Certainly formula is healthier for a child of a woman with HIV than her breastmilk is, considering that HIV can be transmitted through breastmilk. What about women who have to be on a medication?
When I went back to work, I could not pump enough during the day to feed my son, I had to supplement with formula. My work had a very accomodating pumping schedule for me (three to four half hour breaks a day, in addition to my lunch break), but I just couldn't make enough. The supplementation did not harm our nursing when I was at home. He is 12 months old now, and we are still nursing.

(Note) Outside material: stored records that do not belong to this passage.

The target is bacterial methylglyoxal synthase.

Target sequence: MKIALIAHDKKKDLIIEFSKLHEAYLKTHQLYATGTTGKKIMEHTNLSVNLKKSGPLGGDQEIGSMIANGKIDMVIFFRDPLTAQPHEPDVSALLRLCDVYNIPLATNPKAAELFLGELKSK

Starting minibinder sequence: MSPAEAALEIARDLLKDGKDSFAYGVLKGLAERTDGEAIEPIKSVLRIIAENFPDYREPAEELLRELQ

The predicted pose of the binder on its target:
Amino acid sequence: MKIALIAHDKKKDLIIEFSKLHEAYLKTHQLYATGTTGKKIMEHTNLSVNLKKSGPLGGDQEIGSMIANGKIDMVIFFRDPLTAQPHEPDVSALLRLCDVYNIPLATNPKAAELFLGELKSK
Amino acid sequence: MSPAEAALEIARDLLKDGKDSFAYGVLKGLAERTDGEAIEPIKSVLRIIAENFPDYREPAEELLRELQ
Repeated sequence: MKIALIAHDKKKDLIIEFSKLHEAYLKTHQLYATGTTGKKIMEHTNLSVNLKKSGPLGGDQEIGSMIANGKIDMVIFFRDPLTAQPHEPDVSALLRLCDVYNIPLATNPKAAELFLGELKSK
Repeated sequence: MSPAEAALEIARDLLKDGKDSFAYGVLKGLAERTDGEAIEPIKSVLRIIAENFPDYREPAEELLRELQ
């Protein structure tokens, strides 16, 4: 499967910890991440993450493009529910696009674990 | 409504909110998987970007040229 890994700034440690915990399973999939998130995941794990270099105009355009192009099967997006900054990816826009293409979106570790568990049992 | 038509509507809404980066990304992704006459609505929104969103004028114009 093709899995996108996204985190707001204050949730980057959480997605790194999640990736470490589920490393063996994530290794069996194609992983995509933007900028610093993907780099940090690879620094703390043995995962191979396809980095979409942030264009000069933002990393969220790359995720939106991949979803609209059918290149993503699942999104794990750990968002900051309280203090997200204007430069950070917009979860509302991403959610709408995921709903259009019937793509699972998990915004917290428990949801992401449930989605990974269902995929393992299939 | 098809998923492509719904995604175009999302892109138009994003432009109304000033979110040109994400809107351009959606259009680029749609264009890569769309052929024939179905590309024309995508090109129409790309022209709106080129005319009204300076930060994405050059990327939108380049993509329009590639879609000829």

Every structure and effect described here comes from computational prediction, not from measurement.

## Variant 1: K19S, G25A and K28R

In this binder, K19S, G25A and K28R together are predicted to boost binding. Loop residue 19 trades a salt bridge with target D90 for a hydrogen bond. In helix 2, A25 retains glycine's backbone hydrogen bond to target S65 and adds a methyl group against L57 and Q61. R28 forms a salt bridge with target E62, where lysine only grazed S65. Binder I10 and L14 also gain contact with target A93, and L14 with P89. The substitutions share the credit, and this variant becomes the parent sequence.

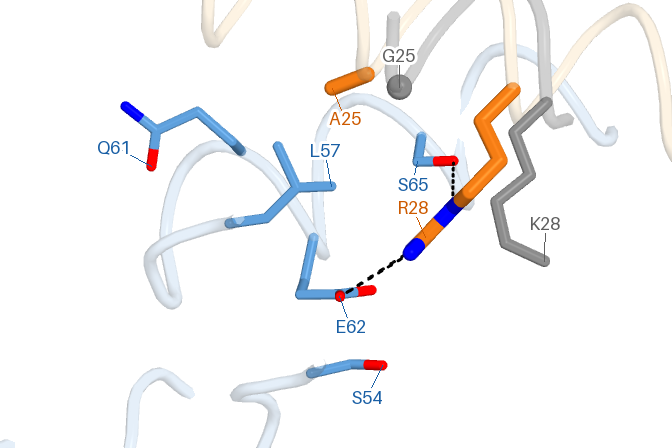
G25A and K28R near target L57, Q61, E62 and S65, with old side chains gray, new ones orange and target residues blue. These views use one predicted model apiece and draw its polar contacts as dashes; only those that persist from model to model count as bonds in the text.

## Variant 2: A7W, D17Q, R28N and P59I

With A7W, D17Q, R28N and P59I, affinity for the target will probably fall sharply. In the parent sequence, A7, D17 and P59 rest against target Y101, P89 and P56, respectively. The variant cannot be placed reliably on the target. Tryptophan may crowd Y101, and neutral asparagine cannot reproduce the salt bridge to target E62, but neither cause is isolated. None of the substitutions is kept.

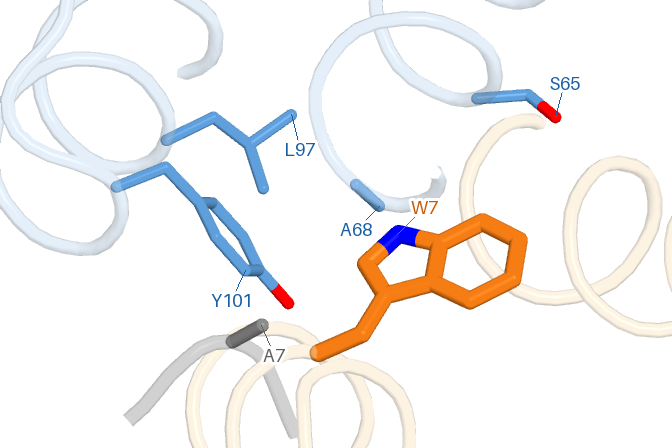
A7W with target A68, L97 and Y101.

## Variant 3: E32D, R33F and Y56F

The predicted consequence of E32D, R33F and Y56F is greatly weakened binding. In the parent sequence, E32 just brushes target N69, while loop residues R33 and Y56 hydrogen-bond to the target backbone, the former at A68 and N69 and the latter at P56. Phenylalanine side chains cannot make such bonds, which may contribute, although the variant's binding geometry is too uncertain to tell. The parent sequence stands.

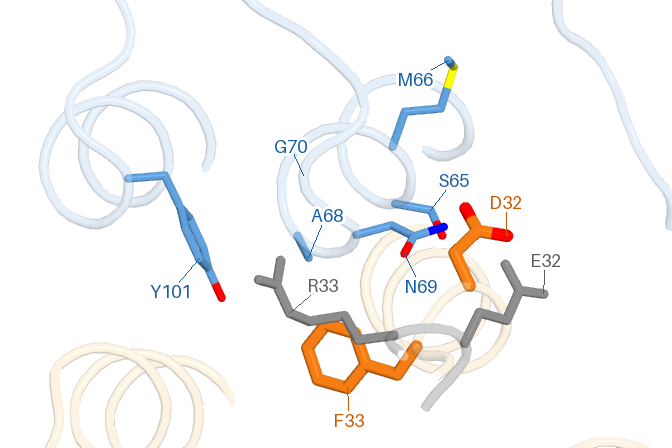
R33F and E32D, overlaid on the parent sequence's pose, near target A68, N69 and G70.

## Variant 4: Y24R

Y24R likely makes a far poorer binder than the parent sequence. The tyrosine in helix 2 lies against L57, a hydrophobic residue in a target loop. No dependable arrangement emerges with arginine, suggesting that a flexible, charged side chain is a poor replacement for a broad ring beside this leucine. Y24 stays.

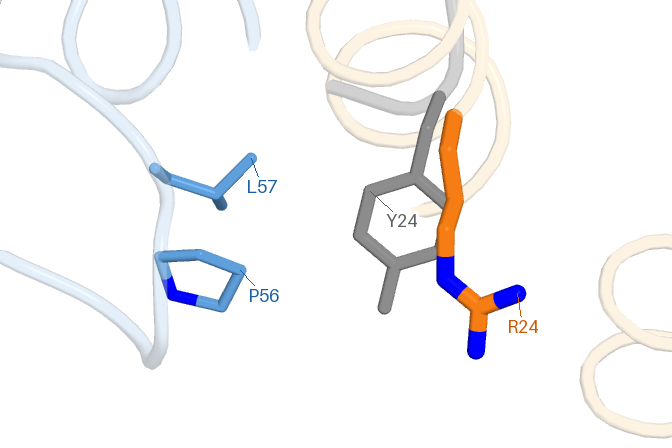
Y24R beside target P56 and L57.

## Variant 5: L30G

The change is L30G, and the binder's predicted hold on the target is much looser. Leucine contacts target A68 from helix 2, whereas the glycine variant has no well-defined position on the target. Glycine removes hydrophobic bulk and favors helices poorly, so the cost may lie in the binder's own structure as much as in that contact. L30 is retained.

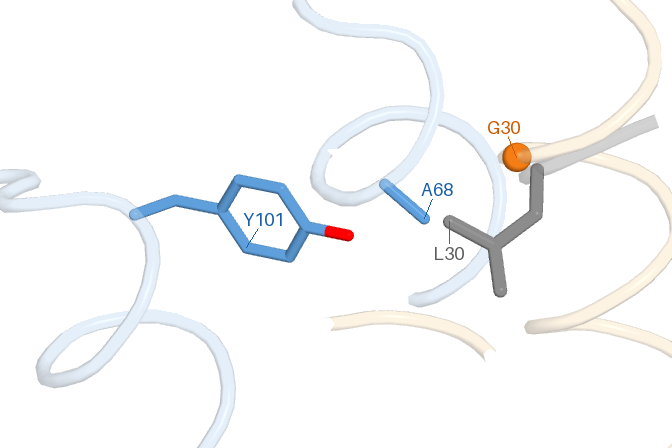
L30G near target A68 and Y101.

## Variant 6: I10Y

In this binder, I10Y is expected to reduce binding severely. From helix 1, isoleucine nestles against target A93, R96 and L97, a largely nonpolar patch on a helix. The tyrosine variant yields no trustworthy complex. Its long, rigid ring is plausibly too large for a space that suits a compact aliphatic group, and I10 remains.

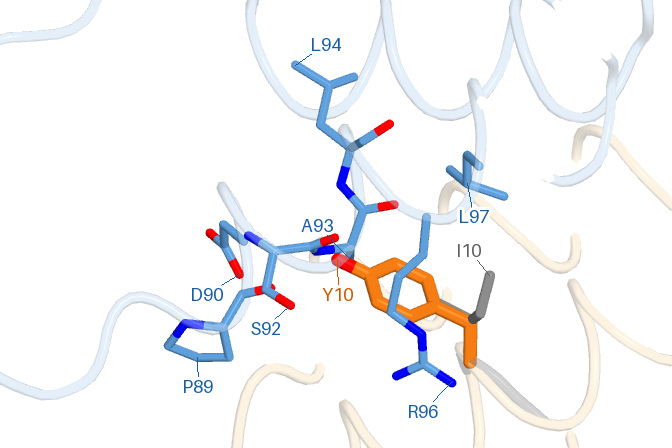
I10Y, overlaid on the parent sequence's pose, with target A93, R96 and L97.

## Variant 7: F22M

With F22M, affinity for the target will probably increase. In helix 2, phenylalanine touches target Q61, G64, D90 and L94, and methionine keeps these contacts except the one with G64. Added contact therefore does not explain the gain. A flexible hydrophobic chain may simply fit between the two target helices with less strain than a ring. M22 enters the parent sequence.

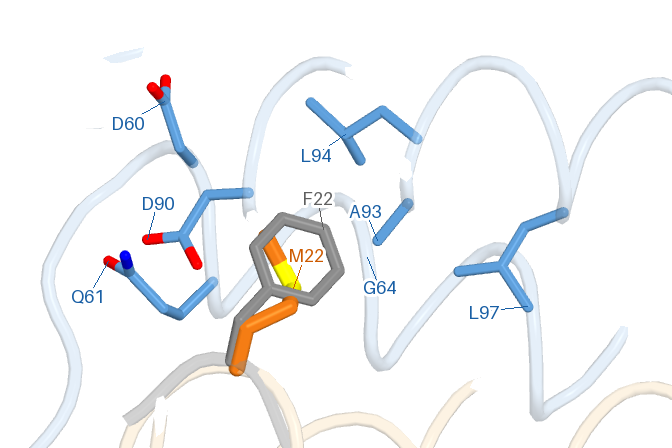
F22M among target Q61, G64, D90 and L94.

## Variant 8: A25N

I have a cousin who planned to breastfeed exclusively, but never put in the amount of time required to breastfeed. She fed her son for 5 to 10 minutes at a time only three times a day! Furthermore, she did not eat nearly enough calories to make good breastmilk. She literally lived off of two cans of low fat chicken noodle soup a day for the first six months of her child's life. At 8 months old, her son had only gained three pounds. He was literally starving. Certainly, formula would have been better for him than her lame attempt at nursing. That is an extreme example, but it is a real one.
I think rather than demonizing formula we should be singing the praises of breastmilk. We should be making it easier for women to breastfeed by passing laws like the one recently passed in Colorado that makes all employers with more than 2 employees provide paid break time for pumping and offering national paid family leave, like in every other first world country. Formula should be marketed as a choice for mothers who for medical reasons cannot breastfeed, from HIV to borderline eating disorder (like my cousin, who, at the very least, got her prepregnancy figure back very quickly).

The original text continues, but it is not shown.